ARTS & CULTURE & ETC.
 

Aldermen Could Be Denied Legal And Property Side Hustles

Ald. Andre Vasquez will introduce legislation that would bar Chicago alderman from accepting legal or real estate work, reports Crain's.
 

Illinois Office Of Tourism Releases Fall Colors Trip Planner

The Illinois Office of Tourism, in partnership with the Illinois Department of Natural Resources (IDNR), has released the 2022 Fall Colors Trip Planner, an online guide to make it easy to spot peak fall foliage across the state. The Fall Colors Trip Planner features the new Illinois Fall Color Tracker, an interactive state map for desktop and mobile that allows users to track fall colors by region within a specific time frame throughout the season. More here.
 

Andersonville Arts Weekend Returns

The Andersonville Chamber of Commerce has announced the eighteenth annual Andersonville Arts Weekend, with the neighborhood transformed into a "walkable art gallery" from Friday, September 30 through Sunday, October 2. The three-day event includes over forty businesses and more than a hundred artists representing multiple genres including visual art, theatre, dance, music, makers, film, culinary and student art. (More.)
 

Illinois Audubon Society Announces New Executive Director

The Illinois Audubon Society board of directors has named Joanne (Jo) Fessett as its new executive director. Fessett began her career in nonprofit conservation in 1999 working for the Illinois chapter of the Nature Conservancy.
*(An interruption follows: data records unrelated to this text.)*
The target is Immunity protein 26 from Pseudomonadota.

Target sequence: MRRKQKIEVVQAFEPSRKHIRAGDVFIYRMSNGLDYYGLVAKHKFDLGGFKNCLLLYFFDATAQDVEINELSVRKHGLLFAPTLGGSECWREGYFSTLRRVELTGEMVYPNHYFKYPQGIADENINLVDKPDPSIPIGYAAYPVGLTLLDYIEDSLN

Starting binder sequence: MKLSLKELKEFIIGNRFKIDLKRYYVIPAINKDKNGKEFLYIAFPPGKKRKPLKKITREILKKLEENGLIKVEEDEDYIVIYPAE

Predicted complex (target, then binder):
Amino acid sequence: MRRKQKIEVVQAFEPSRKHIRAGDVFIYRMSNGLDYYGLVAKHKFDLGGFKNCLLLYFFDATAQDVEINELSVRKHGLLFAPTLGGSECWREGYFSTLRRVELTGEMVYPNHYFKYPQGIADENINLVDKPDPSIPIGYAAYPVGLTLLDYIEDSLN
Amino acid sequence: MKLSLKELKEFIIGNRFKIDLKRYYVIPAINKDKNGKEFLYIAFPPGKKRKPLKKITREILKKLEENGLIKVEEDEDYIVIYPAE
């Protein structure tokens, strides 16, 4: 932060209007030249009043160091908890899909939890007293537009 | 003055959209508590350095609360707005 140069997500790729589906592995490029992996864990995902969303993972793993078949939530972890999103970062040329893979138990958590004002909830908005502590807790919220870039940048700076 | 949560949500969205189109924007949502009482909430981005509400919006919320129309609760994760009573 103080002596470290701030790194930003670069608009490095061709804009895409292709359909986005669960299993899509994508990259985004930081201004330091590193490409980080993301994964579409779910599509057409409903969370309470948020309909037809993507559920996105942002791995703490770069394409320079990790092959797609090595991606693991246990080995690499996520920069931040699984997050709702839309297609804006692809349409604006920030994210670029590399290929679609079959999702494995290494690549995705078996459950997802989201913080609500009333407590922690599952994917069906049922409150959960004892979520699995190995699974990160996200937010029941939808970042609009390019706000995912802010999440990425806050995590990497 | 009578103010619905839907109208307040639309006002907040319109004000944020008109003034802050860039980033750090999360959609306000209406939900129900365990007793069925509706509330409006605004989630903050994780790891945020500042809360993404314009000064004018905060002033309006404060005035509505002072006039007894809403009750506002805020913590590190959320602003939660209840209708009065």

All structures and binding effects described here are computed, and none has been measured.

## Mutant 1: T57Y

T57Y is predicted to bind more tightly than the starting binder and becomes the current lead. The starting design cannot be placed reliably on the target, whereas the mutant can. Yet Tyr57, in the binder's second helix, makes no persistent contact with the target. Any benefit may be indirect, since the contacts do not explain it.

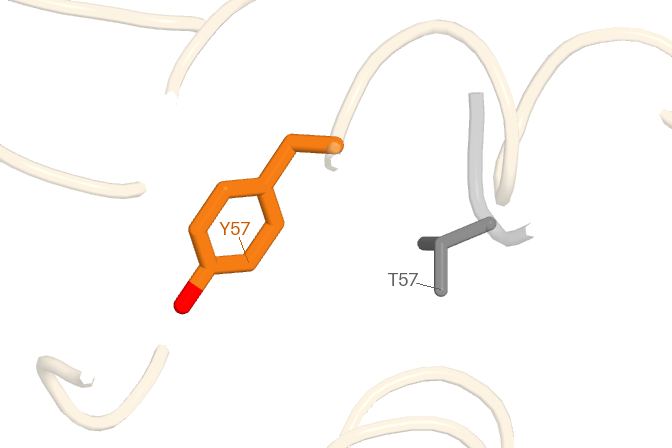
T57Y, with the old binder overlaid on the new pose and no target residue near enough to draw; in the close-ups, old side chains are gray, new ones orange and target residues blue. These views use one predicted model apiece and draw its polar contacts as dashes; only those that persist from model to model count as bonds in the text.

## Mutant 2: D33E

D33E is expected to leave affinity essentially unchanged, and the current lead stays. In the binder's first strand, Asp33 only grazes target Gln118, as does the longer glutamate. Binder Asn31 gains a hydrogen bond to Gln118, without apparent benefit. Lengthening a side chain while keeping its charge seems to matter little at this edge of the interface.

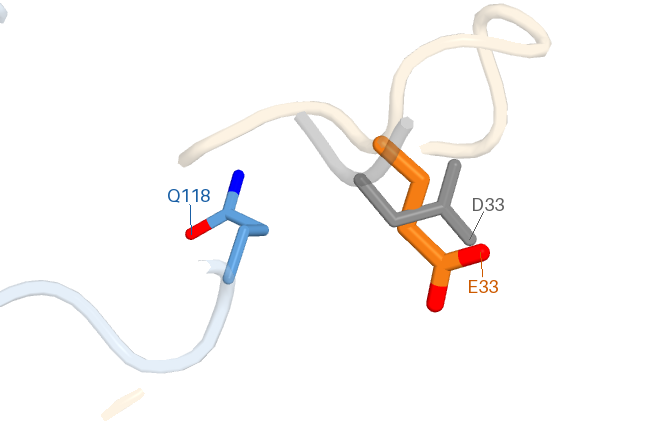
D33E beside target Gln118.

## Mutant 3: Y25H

She served as the community and economic development coordinator in the Havana office and focused on the Emiquon Project. In 2000, she joined the Illinois Audubon Society board of directors as an at-large member and left that post in 2006 to become the assistant to the executive director for the Society... (More.)
 

Convention Center Biz Buzzing

"Convention centers are bouncing back from the pandemic. What about Chicago?" headlines Crain's. "Trade events and business meetings are returning to convention centers. A new report shows they're nearly back to pre-pandemic levels."